The globalised economy and its consequences have become the biggest challenge for the African working class and workers’ organisations. This challenge is at the heart of the current debate on the post-2015 development process in Africa and, especially, the evolution of the world of work in Africa.
Actually, the panacea proposed to promote economic growth, development and poverty reduction over the past two decades has been Africa’s integration into the global economy. This calls for opening up and orienting national economies towards international markets and the removal of all customs tariffs and import quotas, the deregulation of national economies and the repeal of market laws and regulations to pave the way for free market. Financial and monetary policies conducive to fluctuating interest rates as well as the freedom to invest and repatriate capital and monetary/credit liberalization with the view of subordinating development and production to financial capital are also called for. The flexibilisation of labour laws in a way that enables the market to operate without interference, international competitiveness and the closure of a maximum number of state-owned companies are some of the main measures associated with this integration process. Salary reduction and the privatization of state-owned companies are also part of this process.
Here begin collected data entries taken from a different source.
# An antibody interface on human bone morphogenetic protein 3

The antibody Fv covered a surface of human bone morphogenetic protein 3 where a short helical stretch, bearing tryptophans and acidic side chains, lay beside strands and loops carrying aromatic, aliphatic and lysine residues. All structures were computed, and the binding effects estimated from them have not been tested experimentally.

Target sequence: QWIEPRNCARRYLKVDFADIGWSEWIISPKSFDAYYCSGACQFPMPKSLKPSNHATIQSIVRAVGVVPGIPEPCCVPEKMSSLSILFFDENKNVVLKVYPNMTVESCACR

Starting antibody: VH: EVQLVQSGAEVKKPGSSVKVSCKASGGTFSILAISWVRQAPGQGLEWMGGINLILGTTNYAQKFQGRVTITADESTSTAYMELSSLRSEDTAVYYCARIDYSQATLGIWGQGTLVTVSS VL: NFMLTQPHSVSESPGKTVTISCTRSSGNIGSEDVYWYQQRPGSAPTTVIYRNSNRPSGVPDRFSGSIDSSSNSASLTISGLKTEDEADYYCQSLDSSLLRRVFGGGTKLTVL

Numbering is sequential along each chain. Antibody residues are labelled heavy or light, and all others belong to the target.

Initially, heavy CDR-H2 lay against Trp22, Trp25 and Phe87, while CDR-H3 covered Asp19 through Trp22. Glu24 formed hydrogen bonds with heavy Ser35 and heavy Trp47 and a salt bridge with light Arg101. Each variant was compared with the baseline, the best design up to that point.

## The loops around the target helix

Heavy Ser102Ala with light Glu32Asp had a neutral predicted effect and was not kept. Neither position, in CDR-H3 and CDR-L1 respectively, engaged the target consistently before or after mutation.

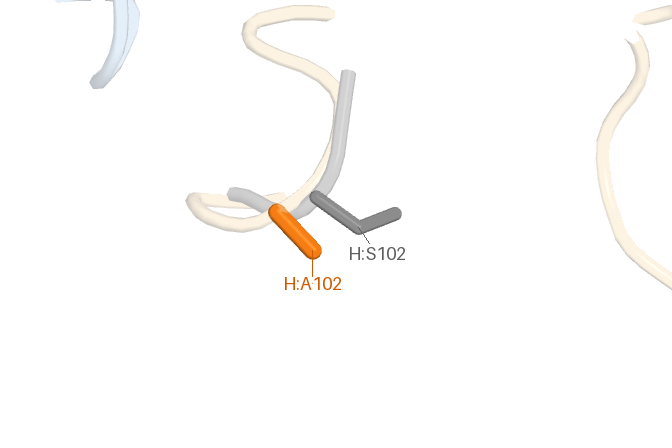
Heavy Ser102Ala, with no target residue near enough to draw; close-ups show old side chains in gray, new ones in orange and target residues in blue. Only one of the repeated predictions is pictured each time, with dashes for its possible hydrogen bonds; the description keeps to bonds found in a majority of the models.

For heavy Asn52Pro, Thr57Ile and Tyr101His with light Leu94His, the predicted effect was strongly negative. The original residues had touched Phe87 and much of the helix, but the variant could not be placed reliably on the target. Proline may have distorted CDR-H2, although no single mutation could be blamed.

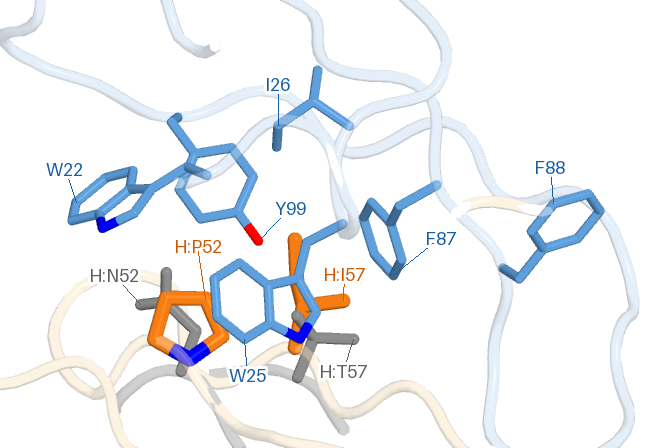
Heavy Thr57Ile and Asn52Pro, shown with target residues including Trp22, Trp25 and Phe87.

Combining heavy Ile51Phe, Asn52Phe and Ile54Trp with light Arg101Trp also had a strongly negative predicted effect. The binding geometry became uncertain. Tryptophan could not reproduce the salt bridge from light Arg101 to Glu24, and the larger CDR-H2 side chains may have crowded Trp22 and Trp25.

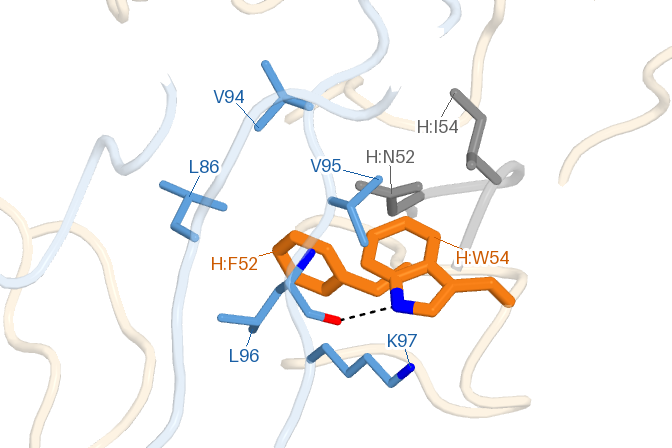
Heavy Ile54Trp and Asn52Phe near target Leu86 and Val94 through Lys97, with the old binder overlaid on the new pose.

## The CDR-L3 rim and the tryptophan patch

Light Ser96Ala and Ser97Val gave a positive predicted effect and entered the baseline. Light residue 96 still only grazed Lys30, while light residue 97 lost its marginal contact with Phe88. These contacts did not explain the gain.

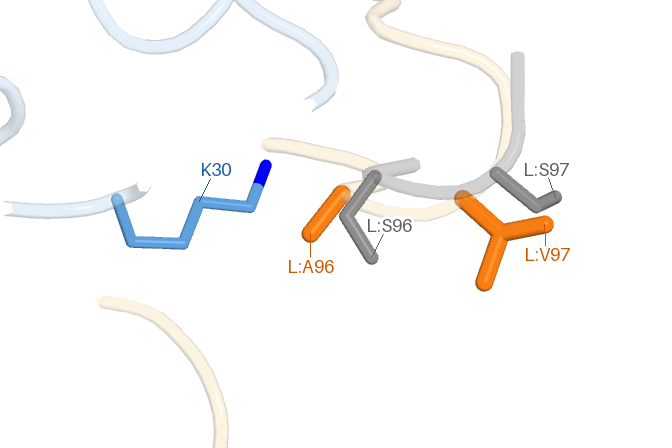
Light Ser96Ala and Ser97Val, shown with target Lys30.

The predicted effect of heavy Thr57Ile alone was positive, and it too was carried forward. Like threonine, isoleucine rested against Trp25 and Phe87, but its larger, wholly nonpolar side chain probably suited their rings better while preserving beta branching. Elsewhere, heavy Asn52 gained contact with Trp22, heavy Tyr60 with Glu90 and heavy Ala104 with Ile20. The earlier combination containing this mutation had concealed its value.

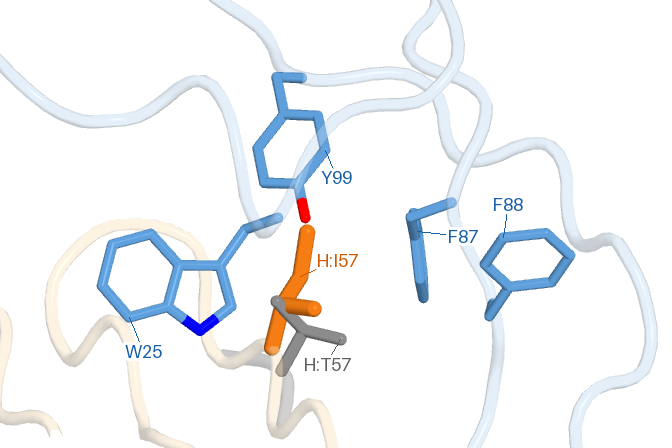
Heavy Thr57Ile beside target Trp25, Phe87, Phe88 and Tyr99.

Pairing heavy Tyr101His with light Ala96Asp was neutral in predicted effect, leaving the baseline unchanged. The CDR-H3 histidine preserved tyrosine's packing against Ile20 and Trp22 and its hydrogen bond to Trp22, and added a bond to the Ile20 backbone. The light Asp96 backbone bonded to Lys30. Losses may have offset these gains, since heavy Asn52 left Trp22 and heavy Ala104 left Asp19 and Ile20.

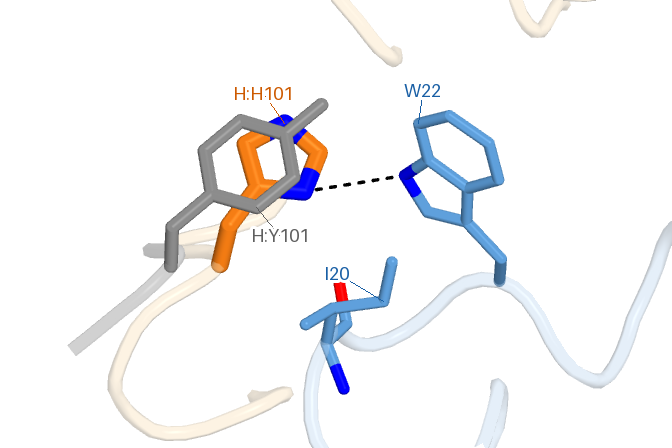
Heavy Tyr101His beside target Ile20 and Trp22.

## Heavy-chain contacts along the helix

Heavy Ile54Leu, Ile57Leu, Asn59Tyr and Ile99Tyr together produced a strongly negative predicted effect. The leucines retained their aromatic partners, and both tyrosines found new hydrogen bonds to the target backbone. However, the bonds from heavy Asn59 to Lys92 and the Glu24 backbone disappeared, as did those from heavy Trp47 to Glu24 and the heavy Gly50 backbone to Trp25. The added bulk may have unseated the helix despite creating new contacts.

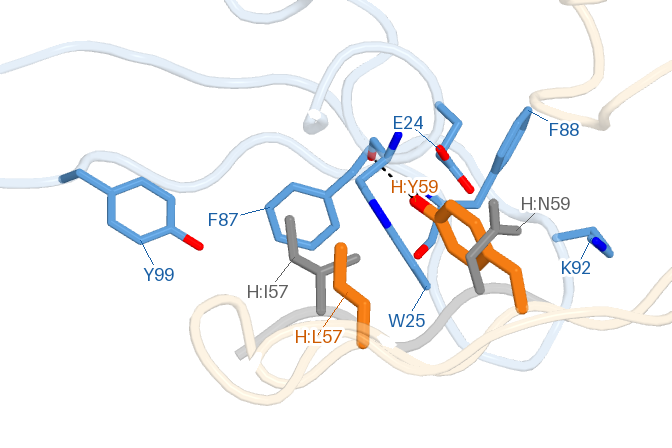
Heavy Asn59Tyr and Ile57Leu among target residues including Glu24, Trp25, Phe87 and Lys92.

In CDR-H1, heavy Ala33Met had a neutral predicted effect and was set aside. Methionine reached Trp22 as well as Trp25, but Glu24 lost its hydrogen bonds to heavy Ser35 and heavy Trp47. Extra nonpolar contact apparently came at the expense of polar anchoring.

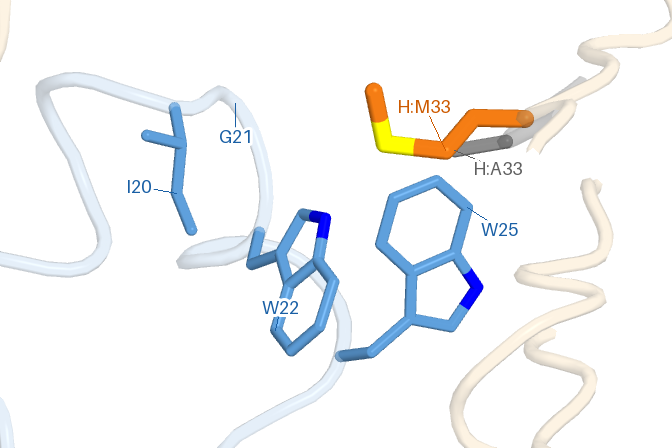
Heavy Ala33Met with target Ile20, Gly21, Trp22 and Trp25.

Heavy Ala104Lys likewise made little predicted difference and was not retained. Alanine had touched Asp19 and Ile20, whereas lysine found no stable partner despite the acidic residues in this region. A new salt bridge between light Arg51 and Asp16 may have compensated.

These measures were supposed to put in place a framework that would enable African companies to bring down barriers to free trade.
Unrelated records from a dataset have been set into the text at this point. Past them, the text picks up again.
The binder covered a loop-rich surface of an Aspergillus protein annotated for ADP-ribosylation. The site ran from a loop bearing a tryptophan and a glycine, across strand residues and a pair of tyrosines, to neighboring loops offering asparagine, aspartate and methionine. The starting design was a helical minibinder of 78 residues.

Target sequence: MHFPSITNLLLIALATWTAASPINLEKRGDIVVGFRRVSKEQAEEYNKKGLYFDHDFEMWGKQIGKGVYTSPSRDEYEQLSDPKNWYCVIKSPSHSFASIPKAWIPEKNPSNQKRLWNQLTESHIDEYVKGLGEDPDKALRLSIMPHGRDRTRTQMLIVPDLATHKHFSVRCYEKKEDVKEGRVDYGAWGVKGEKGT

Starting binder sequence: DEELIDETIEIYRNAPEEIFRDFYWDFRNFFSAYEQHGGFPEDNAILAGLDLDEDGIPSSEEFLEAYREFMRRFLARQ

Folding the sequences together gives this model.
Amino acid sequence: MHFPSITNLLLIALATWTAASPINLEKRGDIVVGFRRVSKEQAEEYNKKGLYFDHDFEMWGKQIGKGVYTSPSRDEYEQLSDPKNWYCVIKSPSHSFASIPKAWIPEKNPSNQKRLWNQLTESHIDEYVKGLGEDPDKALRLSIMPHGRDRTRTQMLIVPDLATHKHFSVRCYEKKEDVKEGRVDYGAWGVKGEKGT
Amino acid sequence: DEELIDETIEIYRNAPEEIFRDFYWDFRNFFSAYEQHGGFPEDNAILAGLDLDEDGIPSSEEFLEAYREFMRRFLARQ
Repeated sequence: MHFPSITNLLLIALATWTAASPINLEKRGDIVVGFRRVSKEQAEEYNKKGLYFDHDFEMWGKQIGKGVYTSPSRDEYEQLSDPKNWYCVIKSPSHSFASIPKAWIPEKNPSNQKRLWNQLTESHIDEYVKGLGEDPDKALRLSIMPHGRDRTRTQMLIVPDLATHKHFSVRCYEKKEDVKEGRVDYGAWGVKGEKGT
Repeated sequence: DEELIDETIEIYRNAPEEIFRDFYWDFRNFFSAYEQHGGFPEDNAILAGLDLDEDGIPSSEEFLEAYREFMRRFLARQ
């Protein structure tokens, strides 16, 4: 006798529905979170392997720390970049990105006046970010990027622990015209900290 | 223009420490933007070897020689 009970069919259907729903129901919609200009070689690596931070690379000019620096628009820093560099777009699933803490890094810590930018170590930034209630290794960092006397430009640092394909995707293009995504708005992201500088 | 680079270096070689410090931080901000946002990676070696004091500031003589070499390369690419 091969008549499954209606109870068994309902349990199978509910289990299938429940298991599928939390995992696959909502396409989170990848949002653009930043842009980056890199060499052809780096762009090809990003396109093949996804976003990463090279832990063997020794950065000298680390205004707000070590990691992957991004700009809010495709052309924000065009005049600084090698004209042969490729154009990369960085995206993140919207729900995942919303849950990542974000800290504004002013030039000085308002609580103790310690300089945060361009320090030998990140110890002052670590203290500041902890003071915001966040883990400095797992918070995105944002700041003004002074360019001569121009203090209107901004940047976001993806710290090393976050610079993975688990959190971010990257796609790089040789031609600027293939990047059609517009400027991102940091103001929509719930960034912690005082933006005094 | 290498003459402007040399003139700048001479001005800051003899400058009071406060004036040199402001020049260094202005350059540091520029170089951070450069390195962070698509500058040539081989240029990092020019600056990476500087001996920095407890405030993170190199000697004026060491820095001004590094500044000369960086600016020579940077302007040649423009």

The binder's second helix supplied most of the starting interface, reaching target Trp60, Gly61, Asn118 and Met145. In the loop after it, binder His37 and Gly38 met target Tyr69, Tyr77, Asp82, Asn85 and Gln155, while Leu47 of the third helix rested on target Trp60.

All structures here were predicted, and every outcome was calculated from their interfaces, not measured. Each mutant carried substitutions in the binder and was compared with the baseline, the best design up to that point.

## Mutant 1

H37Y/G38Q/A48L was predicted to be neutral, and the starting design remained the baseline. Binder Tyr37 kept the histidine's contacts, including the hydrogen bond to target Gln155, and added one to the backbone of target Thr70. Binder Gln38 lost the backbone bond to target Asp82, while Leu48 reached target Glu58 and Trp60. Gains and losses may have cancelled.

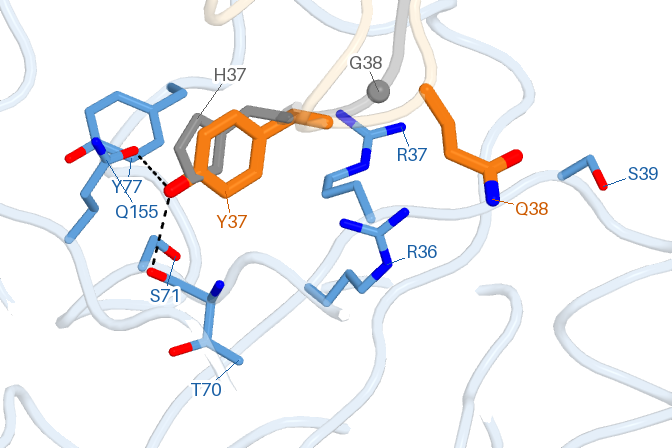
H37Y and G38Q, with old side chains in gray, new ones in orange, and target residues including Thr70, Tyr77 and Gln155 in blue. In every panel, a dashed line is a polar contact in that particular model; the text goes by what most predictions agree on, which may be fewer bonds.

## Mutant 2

Human Development Index shows that life expectancy is still abysmally low in spite of improved global medicine and health technology. Food and nutrition necessary for physical and mental development are also increasingly going out of the reach and affordability of working families and the poor as a result of shortage of local food production and high prices for imported essential commodities like maize, sugar, rice, vegetables and cooking oil. Similarly, provision of portable drinking water and access to health care, education and other social services are in dire need. For instance, whilst rural school children enrolment has improved under the Millennium Development Goals initiatives, access for the girl child has remained poor just as the class absenteeism remain high because these children are still considered as extra family labour in households’ economic activities.
The idea, from ITUC-Africa Congress as contained in its final resolutions is to consciously engage governance structures at the continental, regional and national levels on the issues of development and industrialisation. In essence, what is or will be the role of the African Union movement and national governments on the drive to develop and industrialize Africa? How will and should African trade union organisations pursue these engagements within these continental, regional and national structures, say on the need to address unemployment and poverty eradication follow-up within the post-2005 Ouagadougou summit?
Therefore, this seminar intends to prepare and equip African trade unions to effectively participate in the discussions and national consultations on development policies in their respective countries within the framework of post-2015 development prospects.